• PROBLEM TO WORK ON:
Extract from the entries below, exactly as given, only the lines from the line containing "Scientist: The target" to the line containing "16, 4: 069995924003959504992935700009898209300071956990", both lines included.

[Items listed in a dataset]
□ □ □ □ □

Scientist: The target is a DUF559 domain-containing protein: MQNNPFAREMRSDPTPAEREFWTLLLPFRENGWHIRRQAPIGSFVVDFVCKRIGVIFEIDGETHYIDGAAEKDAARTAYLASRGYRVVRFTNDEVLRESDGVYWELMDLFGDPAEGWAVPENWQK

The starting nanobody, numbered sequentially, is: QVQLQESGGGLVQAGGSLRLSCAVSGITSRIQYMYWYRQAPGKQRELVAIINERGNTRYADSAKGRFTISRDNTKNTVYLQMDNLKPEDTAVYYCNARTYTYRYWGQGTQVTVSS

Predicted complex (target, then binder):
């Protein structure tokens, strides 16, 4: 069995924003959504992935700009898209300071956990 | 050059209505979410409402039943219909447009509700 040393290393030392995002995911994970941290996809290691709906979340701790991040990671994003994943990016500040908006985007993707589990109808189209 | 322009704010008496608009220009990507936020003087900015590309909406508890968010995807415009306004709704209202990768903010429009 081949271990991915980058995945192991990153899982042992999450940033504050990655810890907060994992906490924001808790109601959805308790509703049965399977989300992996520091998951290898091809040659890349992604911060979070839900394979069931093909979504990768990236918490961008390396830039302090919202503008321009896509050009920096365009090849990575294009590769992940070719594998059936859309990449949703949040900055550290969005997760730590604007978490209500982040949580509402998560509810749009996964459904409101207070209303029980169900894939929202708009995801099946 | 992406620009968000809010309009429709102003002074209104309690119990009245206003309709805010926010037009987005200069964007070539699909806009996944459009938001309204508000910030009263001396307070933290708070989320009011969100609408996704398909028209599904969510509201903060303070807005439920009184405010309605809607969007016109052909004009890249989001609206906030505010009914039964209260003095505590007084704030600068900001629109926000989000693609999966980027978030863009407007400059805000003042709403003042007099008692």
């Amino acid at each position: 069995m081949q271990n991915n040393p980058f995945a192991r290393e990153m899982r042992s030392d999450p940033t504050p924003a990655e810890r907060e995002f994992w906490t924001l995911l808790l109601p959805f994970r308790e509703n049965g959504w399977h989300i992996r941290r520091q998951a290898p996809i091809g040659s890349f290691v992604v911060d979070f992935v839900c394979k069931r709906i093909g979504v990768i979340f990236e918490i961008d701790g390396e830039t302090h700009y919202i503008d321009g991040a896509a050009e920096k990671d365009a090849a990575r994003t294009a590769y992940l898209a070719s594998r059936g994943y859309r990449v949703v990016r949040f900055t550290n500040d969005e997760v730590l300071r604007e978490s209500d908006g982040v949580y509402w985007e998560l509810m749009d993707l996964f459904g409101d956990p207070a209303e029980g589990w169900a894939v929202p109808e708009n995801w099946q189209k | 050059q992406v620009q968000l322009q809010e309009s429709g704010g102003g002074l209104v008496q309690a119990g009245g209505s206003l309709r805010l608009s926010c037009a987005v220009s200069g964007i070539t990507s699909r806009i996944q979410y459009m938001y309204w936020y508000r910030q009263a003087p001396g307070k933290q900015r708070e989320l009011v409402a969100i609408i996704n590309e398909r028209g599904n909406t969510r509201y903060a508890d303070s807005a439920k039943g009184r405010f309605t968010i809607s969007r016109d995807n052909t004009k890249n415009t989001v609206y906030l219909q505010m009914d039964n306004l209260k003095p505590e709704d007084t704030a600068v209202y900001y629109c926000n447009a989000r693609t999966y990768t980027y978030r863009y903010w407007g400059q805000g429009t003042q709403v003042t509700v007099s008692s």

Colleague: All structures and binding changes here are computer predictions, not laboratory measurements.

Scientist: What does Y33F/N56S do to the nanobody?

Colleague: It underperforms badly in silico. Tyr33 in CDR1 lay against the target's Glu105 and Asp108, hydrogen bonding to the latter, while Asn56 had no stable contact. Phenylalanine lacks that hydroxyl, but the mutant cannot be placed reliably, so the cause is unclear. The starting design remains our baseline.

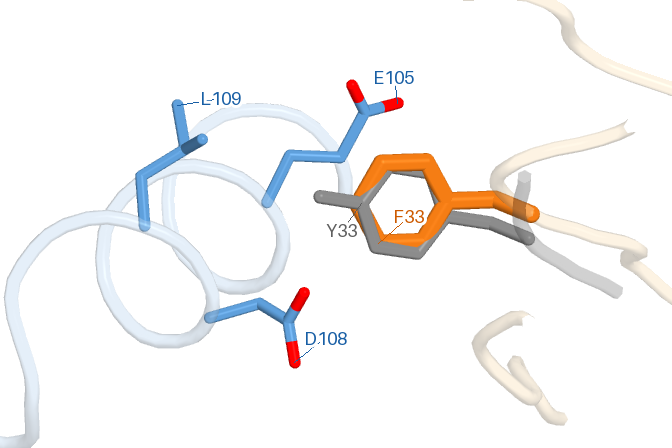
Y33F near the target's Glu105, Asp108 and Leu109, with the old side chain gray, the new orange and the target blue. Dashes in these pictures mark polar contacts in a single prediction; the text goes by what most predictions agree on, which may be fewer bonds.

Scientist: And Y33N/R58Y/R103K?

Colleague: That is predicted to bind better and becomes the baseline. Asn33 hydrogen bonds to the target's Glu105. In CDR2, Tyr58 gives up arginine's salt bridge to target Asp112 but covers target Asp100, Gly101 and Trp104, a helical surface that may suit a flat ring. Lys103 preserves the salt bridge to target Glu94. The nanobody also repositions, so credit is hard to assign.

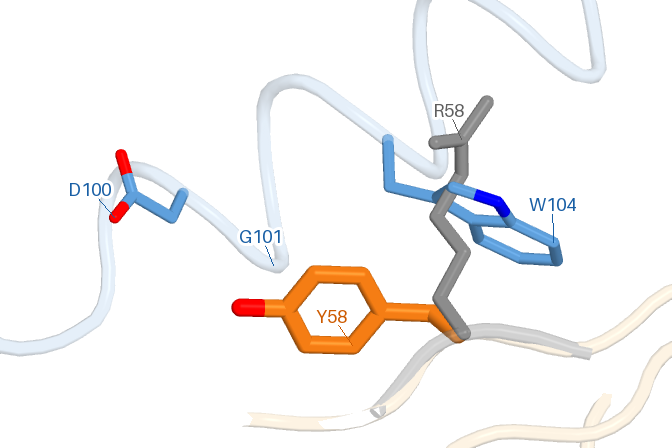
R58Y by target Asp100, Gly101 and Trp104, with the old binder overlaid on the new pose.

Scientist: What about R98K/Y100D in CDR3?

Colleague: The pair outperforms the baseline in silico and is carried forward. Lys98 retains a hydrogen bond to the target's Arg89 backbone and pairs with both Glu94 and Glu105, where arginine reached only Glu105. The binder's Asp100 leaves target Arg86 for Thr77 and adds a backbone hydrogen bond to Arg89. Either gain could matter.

□ □ □ □ □

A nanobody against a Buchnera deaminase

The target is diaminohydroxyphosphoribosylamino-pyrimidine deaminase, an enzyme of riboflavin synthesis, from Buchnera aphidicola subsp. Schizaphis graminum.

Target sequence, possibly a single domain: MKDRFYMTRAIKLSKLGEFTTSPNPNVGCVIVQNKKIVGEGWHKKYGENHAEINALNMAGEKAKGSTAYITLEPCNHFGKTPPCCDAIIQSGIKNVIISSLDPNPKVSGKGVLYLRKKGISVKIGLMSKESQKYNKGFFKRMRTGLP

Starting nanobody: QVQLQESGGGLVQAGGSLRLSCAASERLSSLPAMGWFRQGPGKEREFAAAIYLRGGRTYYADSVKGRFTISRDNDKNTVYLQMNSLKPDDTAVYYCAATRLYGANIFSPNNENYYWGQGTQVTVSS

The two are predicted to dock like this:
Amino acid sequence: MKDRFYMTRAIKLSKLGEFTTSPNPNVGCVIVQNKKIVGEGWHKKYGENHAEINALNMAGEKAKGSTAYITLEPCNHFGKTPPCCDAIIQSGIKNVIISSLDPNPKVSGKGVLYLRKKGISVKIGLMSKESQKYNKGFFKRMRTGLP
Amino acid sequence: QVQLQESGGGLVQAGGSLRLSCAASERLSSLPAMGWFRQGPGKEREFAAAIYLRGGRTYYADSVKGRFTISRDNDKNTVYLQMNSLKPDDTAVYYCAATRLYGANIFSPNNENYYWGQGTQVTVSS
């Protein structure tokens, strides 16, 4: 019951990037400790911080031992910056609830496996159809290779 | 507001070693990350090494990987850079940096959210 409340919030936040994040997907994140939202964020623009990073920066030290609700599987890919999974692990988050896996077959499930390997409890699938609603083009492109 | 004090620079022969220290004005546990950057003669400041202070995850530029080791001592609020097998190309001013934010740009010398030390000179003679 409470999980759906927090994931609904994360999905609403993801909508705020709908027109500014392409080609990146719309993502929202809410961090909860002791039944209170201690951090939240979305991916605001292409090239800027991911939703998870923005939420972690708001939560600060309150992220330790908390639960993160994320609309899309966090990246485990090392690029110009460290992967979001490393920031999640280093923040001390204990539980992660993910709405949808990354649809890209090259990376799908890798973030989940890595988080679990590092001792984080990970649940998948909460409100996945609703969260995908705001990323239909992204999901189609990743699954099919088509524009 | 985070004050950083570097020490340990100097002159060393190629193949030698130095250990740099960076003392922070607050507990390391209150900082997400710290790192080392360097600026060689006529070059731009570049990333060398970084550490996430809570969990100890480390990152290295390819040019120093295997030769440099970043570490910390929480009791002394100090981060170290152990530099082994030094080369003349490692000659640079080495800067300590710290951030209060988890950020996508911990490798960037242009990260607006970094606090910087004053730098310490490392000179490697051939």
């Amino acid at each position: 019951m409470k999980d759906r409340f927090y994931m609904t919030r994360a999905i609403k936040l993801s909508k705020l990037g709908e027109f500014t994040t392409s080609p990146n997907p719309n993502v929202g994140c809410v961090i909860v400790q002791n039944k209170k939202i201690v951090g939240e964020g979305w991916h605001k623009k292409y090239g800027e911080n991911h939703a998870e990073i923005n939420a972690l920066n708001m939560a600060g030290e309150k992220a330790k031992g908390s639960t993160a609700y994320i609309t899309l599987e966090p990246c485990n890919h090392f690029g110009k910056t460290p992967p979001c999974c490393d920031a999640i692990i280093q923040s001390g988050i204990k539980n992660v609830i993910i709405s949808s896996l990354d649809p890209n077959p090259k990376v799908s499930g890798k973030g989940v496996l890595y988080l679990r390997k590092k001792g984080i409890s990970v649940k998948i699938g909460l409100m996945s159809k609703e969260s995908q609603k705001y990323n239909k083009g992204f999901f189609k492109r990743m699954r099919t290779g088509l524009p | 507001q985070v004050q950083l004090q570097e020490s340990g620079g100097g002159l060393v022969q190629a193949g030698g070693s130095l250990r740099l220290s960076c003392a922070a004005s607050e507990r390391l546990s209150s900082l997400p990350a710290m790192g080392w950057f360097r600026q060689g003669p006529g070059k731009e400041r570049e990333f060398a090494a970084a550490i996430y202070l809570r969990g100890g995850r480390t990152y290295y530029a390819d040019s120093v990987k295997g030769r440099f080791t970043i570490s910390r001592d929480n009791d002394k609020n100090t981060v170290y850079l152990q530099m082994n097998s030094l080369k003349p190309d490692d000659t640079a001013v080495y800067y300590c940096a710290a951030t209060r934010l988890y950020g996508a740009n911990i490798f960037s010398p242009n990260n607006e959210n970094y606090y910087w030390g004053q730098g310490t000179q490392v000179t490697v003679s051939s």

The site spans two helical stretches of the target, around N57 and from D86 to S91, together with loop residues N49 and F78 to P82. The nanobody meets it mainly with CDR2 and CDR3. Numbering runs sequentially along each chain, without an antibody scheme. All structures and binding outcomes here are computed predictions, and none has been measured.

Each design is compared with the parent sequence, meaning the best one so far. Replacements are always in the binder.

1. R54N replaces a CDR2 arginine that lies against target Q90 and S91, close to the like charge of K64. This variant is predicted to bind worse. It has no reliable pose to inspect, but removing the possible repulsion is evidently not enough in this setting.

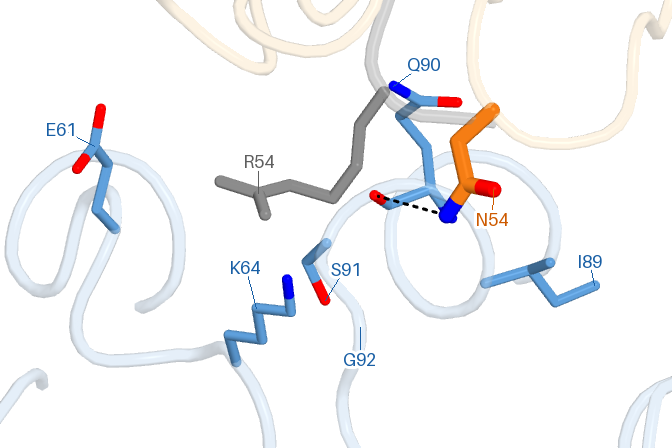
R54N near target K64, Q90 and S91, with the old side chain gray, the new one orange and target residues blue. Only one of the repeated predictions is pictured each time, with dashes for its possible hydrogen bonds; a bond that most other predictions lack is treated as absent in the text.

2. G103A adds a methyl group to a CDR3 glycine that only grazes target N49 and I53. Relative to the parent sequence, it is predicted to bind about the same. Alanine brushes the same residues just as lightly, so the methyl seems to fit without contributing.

□ □ □ □ □

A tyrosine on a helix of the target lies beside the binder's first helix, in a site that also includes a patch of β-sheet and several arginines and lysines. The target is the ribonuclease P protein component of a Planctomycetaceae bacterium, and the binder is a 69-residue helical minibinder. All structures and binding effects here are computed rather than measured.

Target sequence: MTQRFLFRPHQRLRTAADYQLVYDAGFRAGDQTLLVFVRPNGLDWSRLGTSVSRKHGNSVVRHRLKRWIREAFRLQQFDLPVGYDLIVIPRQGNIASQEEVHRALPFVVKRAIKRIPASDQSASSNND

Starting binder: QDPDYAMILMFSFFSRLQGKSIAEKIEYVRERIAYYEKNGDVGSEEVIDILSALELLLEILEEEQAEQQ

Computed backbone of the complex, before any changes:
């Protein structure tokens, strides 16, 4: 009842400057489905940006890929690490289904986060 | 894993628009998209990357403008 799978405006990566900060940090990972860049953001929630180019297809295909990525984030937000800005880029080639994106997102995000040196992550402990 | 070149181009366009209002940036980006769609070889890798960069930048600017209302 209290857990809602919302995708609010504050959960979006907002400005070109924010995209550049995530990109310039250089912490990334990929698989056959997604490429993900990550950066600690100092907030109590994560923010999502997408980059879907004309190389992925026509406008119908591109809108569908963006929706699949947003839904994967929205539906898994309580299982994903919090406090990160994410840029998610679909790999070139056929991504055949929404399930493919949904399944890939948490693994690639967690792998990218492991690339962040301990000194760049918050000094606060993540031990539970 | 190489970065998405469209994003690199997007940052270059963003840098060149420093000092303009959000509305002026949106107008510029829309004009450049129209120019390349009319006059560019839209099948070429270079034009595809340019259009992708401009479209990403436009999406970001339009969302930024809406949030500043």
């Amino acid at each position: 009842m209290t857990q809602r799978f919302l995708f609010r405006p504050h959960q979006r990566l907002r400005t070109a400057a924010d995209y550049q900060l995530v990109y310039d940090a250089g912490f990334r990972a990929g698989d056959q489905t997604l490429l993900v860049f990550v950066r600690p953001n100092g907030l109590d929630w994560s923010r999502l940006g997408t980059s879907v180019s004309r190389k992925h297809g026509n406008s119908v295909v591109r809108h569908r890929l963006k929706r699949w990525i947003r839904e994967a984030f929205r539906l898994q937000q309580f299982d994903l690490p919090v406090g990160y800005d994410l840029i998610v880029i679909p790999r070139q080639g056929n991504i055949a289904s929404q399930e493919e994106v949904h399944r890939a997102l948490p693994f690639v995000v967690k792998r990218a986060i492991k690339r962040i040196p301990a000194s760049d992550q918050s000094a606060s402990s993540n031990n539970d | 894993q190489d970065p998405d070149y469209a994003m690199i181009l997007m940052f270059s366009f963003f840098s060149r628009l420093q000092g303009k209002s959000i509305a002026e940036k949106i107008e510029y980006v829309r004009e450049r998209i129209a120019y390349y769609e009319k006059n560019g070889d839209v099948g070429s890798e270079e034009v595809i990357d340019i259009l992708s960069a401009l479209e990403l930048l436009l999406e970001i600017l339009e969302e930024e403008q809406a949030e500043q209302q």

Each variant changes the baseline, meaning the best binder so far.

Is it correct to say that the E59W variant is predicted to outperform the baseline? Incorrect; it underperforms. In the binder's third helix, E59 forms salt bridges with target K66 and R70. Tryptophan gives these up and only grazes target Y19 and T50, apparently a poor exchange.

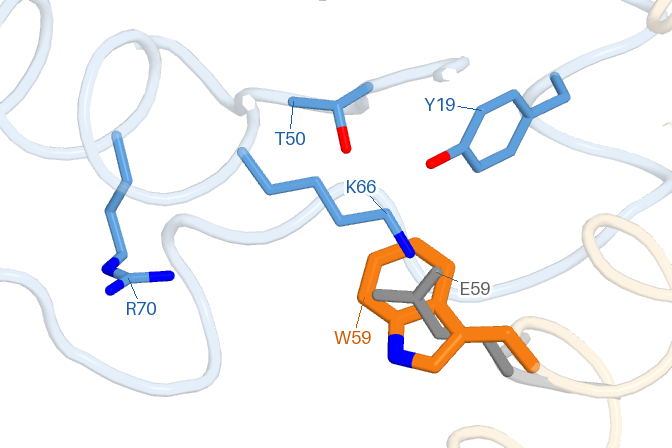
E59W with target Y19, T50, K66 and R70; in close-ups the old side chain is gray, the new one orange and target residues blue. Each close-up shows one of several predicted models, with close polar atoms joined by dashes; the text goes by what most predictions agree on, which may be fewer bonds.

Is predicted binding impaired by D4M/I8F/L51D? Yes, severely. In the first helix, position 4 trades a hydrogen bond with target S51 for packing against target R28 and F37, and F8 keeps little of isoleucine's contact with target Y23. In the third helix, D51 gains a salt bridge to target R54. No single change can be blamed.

□ □ □ □ □

• REPLY:
Scientist: The target is a DUF559 domain-containing protein: MQNNPFAREMRSDPTPAEREFWTLLLPFRENGWHIRRQAPIGSFVVDFVCKRIGVIFEIDGETHYIDGAAEKDAARTAYLASRGYRVVRFTNDEVLRESDGVYWELMDLFGDPAEGWAVPENWQK

The starting nanobody, numbered sequentially, is: QVQLQESGGGLVQAGGSLRLSCAVSGITSRIQYMYWYRQAPGKQRELVAIINERGNTRYADSAKGRFTISRDNTKNTVYLQMDNLKPEDTAVYYCNARTYTYRYWGQGTQVTVSS

Predicted complex (target, then binder):
């Protein structure tokens, strides 16, 4: 069995924003959504992935700009898209300071956990 | 050059209505979410409402039943219909447009509700 040393290393030392995002995911994970941290996809290691709906979340701790991040990671994003994943990016500040908006985007993707589990109808189209 | 322009704010008496608009220009990507936020003087900015590309909406508890968010995807415009306004709704209202990768903010429009 081949271990991915980058995945192991990153899982042992999450940033504050990655810890907060994992906490924001808790109601959805308790509703049965399977989300992996520091998951290898091809040659890349992604911060979070839900394979069931093909979504990768990236918490961008390396830039302090919202503008321009896509050009920096365009090849990575294009590769992940070719594998059936859309990449949703949040900055550290969005997760730590604007978490209500982040949580509402998560509810749009996964459904409101207070209303029980169900894939929202708009995801099946 | 992406620009968000809010309009429709102003002074209104309690119990009245206003309709805010926010037009987005200069964007070539699909806009996944459009938001309204508000910030009263001396307070933290708070989320009011969100609408996704398909028209599904969510509201903060303070807005439920009184405010309605809607969007016109052909004009890249989001609206906030505010009914039964209260003095505590007084704030600068900001629109926000989000693609999966980027978030863009407007400059805000003042709403003042007099008692």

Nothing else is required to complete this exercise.